Non doveva né poteva farlo, hanno sentenziato per la seconda volta i giudici, che evidentemente appartengono al mondo del diritto come ancora lo conosciamo noi, e non di quello all’incontrario nel quale Re Donald dispone e decreta e gli altri, muti e talvolta perfino compiaciuti, ubbidiscono per non innervosirlo.
Invece Victor Schwartz, un semplice importatore di vini italiani senza santi in Paradiso, ma con tutto il coraggio che mancò ad Ursula von der Leyen a nome dei 27 Paesi europei nel momento di trattare con Trump, è l’autore del ricorso contro i dazi finora vincente.

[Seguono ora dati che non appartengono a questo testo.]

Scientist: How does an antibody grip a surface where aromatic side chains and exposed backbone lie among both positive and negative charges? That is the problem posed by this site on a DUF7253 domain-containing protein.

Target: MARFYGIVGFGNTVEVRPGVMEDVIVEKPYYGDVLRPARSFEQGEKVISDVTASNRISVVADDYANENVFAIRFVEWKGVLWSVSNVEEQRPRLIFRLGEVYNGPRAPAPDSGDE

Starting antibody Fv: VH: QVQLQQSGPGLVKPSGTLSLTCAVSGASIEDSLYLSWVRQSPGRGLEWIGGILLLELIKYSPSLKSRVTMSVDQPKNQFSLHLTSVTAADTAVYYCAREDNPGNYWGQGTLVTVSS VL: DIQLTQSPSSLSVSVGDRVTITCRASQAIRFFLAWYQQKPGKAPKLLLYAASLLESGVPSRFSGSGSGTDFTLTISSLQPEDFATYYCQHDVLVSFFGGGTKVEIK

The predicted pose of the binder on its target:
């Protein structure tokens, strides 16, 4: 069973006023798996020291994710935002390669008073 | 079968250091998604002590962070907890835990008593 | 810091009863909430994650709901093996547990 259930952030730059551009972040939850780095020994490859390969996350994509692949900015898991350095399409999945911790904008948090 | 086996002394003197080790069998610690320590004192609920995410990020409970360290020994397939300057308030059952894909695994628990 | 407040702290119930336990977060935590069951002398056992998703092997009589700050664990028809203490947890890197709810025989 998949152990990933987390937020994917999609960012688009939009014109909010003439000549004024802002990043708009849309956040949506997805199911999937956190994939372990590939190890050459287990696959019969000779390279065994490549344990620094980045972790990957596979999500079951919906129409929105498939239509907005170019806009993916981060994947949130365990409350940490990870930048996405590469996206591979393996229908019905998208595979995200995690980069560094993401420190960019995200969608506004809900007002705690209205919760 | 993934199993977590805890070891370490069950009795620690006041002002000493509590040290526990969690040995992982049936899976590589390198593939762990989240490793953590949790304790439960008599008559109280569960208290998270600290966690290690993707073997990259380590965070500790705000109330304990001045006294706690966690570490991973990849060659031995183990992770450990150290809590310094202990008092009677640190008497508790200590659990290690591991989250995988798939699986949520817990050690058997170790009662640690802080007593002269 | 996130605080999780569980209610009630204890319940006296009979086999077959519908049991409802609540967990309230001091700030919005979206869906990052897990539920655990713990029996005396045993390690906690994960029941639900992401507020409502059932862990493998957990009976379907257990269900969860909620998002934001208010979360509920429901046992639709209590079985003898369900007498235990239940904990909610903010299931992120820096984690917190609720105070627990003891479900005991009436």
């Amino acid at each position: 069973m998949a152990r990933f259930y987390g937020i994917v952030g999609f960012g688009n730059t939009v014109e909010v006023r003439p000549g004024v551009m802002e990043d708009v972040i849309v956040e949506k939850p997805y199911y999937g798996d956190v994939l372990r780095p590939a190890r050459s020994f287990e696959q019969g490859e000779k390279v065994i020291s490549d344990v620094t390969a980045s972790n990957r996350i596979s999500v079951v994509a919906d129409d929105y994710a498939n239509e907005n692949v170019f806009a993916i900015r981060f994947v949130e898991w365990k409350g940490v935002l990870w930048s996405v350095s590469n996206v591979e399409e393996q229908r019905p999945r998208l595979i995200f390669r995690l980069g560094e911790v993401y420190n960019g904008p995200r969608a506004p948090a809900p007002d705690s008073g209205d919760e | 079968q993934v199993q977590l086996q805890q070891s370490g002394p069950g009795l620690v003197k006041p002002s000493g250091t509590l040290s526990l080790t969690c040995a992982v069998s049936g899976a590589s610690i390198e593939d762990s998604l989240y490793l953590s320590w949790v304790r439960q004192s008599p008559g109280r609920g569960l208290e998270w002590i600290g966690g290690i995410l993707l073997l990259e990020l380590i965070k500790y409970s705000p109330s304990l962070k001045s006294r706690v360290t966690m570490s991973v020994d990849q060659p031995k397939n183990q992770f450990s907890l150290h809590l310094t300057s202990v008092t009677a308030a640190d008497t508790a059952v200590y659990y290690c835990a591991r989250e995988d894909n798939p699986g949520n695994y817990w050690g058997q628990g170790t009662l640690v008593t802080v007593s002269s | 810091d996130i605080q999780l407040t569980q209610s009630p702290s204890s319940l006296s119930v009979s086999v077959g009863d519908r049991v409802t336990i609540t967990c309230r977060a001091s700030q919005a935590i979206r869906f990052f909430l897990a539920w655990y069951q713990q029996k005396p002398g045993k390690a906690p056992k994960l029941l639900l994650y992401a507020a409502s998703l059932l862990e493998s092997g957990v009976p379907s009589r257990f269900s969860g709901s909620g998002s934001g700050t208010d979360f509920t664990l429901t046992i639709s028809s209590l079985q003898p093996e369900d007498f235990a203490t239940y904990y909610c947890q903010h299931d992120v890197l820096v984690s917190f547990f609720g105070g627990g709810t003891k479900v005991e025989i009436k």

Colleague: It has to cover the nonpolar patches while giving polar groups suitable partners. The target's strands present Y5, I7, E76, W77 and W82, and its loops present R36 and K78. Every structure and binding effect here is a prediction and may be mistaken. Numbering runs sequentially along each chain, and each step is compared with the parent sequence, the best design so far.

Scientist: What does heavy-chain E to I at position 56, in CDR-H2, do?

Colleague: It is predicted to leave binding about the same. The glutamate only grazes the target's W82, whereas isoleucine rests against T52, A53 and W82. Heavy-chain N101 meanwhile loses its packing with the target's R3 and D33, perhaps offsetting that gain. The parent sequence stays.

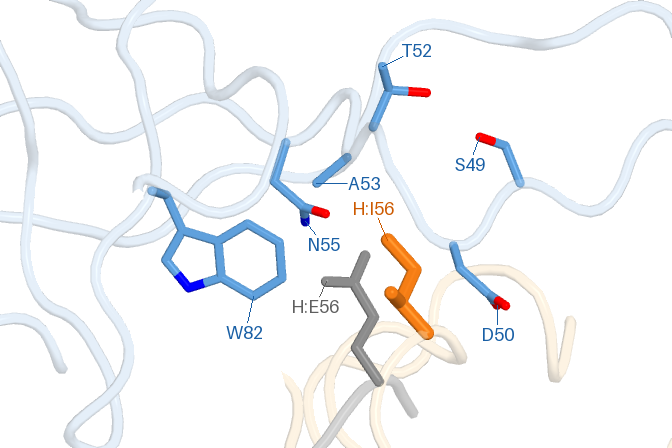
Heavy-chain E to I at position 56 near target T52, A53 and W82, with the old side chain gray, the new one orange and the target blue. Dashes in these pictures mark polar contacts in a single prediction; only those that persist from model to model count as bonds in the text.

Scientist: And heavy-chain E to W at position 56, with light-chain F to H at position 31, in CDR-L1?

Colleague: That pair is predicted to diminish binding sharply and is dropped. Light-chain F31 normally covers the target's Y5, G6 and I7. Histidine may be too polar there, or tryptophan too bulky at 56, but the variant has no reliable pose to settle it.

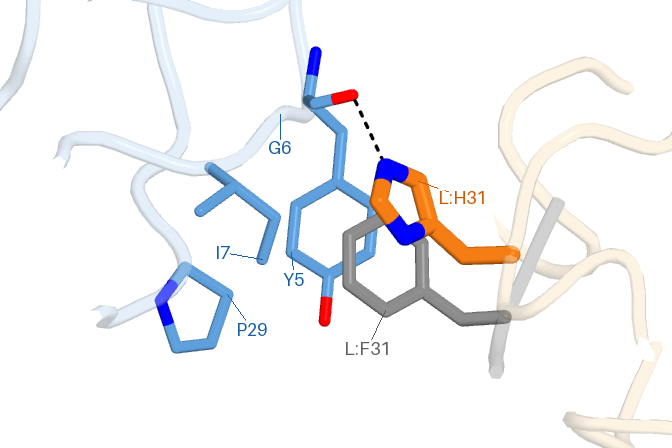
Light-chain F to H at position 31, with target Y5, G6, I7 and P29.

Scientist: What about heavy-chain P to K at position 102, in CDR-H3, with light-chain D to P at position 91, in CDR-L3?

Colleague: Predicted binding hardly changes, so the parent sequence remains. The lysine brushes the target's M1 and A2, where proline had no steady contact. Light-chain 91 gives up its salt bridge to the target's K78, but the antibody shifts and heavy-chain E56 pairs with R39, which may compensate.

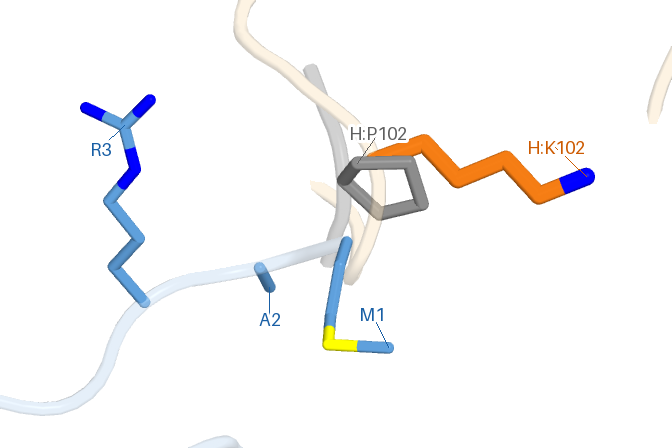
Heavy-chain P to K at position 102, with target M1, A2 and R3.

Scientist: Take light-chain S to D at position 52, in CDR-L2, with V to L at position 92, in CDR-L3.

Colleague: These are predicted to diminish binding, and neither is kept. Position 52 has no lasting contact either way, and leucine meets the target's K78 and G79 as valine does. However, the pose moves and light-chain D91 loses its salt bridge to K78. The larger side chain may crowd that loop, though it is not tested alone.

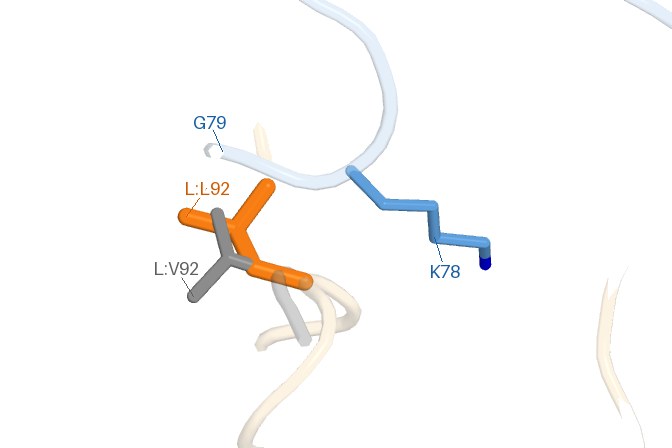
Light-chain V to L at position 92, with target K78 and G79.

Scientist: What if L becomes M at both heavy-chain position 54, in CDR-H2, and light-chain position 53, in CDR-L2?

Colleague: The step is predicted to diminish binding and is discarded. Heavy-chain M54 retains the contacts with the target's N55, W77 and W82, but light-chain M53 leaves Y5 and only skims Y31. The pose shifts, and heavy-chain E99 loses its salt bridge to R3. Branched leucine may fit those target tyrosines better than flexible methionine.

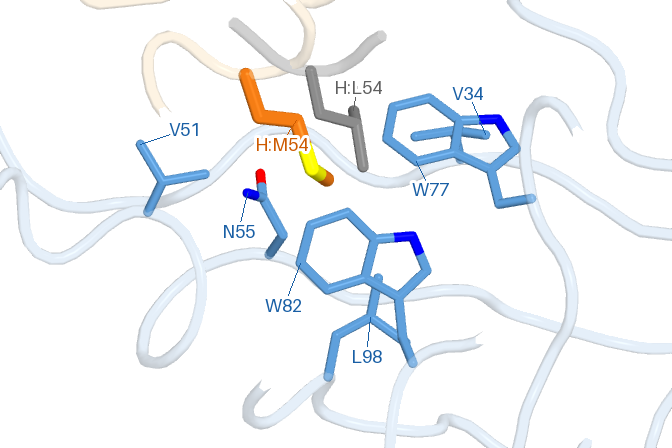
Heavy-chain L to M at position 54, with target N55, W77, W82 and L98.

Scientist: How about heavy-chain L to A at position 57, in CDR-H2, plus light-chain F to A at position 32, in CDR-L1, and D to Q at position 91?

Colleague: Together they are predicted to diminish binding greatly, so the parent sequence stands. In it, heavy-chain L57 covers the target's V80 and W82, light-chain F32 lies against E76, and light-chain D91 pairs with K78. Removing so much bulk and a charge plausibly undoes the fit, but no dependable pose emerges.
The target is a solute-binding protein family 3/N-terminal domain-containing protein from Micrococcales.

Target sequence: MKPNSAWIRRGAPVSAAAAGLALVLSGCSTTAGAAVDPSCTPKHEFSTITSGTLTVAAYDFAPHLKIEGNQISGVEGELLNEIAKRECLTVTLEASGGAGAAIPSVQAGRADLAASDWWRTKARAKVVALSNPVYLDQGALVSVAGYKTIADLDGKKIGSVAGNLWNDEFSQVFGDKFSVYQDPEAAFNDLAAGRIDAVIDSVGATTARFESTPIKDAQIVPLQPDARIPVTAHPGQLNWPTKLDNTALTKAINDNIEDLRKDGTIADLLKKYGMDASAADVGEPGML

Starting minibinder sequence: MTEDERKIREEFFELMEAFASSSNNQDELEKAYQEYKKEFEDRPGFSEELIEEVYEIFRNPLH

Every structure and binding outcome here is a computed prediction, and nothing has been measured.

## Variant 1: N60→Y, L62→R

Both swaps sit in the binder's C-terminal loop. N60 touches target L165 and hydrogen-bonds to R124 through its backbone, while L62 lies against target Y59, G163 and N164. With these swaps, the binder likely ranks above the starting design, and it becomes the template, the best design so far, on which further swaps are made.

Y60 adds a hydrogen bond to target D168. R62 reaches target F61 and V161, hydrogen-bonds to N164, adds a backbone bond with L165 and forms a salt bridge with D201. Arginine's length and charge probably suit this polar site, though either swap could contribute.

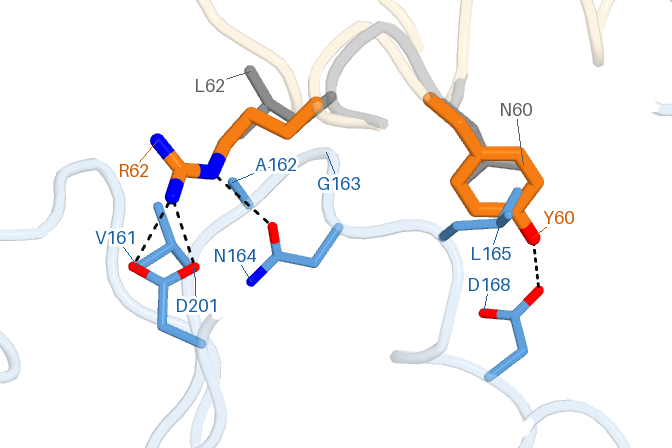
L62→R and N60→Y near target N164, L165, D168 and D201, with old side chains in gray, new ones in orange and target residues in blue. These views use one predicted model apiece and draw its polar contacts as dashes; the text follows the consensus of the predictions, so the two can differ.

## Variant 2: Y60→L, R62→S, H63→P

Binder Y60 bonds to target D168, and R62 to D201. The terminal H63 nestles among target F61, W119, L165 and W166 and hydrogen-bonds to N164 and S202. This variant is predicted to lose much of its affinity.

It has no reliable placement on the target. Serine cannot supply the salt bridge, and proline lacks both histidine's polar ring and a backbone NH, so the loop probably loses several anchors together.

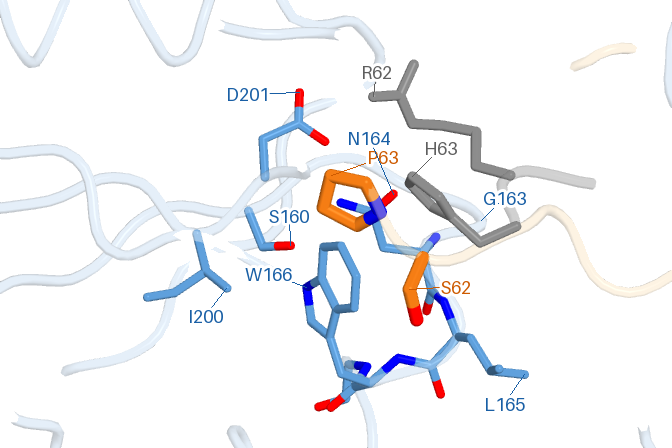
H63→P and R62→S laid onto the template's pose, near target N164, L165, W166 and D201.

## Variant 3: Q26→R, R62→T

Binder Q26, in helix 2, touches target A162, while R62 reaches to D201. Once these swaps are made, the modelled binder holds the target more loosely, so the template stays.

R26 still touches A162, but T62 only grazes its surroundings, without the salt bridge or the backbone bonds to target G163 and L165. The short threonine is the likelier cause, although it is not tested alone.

La legge conferisce al presidente l’autorità per intraprendere azioni contro un’emergenza nazionale dichiarata, ha chiarito la Corte, “ma nessuna di queste azioni include esplicitamente il potere di imporre tariffe, dazi o simili, o il potere di tassare”.
Furioso, il Re scoronato dall’esito del Davide versus Golia ricorrerà alla Corte Suprema “perché se questi dazi venissero mai eliminati, sarebbe un disastro totale per il Paese”.
Il disastro intanto lo vivono quegli europei che, rispettando le regole del gioco, esportano beni e prodotti in America non per ripicca a Trump, ma perché i suoi connazionali quei prodotti li richiedono e comprano.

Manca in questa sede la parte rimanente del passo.